Trailing 90 Days - National Average

  • 30 Year Fixed
  • 15 Year Fixed
  • 5/1 ARM

Indexes Affecting Rate Lock

Medium


Neutral


ADP Employment

March’s ADP Employment report was posted at 8:15 AM ET this morning, revealing a somewhat surprising decline of 27,000 private-sector jobs during the month. The surprise came in the size of the decline, not that there was a decline. Forecasts were calling for approximately 175,000 lost jobs in the private sector, meaning today’s report showed the pandemic did not have as much of an impact as expected. Sure, this number is subject to revision- especially during a period with so much turmoil. But we have to consider one of the first reports covering the coronavirus period as unfavorable for mortgage rates because it indicates a lighter impact on this part of the economy than many had thought.

High


Neutral


ISM Index (Institute for Supply Management)

The Institute for Supply Management (ISM) gave us their manufacturing index for March at 10:00 AM ET this morning. They announced a reading of 49.1 that was also a decline from the previous reading but was also much higher than expectations. Forecasts were calling for a reading in the neighborhood of 44.0, meaning that while manufacturer sentiment slipped last month, it didn’t weaken as much as thought. Even though this is normally a major economic release for the markets and this version covers part of March, we have not seen much of a reaction to the release.

High


Unknown


Weekly Unemployment Claims (every Thursday)

Tomorrow has one minor monthly economic report along with last week’s unemployment figures that was irrelevant until just a couple weeks ago.

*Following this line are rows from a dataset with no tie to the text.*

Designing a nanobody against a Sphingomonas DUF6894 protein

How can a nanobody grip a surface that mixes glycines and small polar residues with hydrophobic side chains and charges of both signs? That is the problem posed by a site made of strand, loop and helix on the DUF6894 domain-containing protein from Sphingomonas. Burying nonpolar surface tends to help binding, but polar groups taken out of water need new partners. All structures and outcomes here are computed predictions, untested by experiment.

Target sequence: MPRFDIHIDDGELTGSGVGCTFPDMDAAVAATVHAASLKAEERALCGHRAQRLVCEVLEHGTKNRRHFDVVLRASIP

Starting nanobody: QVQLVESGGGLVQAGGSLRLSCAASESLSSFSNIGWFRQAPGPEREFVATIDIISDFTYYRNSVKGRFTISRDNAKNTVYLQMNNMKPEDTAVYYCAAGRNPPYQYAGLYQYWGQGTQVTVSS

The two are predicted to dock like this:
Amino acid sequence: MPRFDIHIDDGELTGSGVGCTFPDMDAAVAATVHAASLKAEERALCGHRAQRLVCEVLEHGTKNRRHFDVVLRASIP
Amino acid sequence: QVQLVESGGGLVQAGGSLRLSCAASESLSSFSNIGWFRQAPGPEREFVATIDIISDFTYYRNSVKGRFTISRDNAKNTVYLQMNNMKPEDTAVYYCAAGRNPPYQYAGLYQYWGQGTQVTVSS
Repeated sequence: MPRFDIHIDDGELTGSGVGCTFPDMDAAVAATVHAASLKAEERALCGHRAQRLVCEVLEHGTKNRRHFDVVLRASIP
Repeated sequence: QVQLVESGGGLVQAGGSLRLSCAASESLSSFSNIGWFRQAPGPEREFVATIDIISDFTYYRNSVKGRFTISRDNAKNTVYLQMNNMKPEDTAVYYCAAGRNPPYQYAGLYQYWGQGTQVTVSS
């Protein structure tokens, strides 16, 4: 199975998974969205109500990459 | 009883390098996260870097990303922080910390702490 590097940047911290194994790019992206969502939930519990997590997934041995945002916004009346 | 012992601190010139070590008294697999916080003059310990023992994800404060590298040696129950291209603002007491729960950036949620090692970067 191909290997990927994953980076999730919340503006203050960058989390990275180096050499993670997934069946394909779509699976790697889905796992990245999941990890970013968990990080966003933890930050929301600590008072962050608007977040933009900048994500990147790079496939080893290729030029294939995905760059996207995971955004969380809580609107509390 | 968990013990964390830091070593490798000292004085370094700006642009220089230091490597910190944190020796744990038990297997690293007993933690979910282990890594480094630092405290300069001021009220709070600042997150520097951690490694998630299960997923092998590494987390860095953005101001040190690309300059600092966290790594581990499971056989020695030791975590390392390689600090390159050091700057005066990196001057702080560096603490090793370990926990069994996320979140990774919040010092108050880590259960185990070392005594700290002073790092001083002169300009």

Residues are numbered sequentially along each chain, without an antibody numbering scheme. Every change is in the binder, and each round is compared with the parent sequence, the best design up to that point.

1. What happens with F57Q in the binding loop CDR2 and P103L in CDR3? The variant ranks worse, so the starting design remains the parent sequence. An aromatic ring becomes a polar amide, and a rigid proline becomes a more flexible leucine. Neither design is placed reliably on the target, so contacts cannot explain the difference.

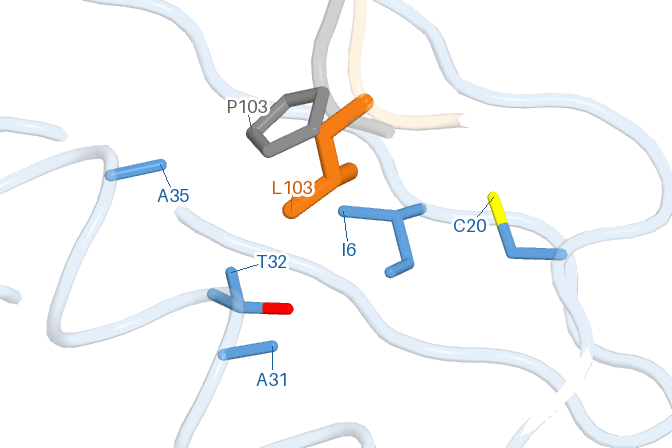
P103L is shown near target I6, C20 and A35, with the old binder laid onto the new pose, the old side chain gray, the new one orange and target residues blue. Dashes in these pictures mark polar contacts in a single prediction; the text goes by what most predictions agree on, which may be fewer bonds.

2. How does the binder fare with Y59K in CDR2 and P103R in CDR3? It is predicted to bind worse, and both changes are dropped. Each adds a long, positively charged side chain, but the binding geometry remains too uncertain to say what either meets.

The first release of the day will be last week’s unemployment figures. After last week’s news of a record shattering number of new claims for benefits the previous week, traders will be looking to this report to give us a “current” snapshot of the employment sector. Another large number of claims is expected, but forecasts vary by a wide margin. The larger the number new claims, the better the news it is for bonds and mortgage rates- particularly because this data is so fresh.

Low


Unknown


Factory Orders

The monthly release will be February’s Factory Orders report that tracks new orders at U.S. factories for both durable and non-durable goods before the coronavirus. Last week’s Durable Goods Orders release gave us a good part of this data already, so don’t expect to see much of a reaction in the markets.

Float / Lock Recommendation

If I were considering financing/refinancing a home, I would.... Lock if my closing was taking place within 7 days... Float if my closing was taking place between 8 and 20 days... Float if my closing was taking place between 21 and 60 days... Float if my closing was taking place over 60 days from now... This is only my opinion of what I would do if I were financing a home. It is only an opinion and cannot be guaranteed to be in the best interest of all/any other borrowers.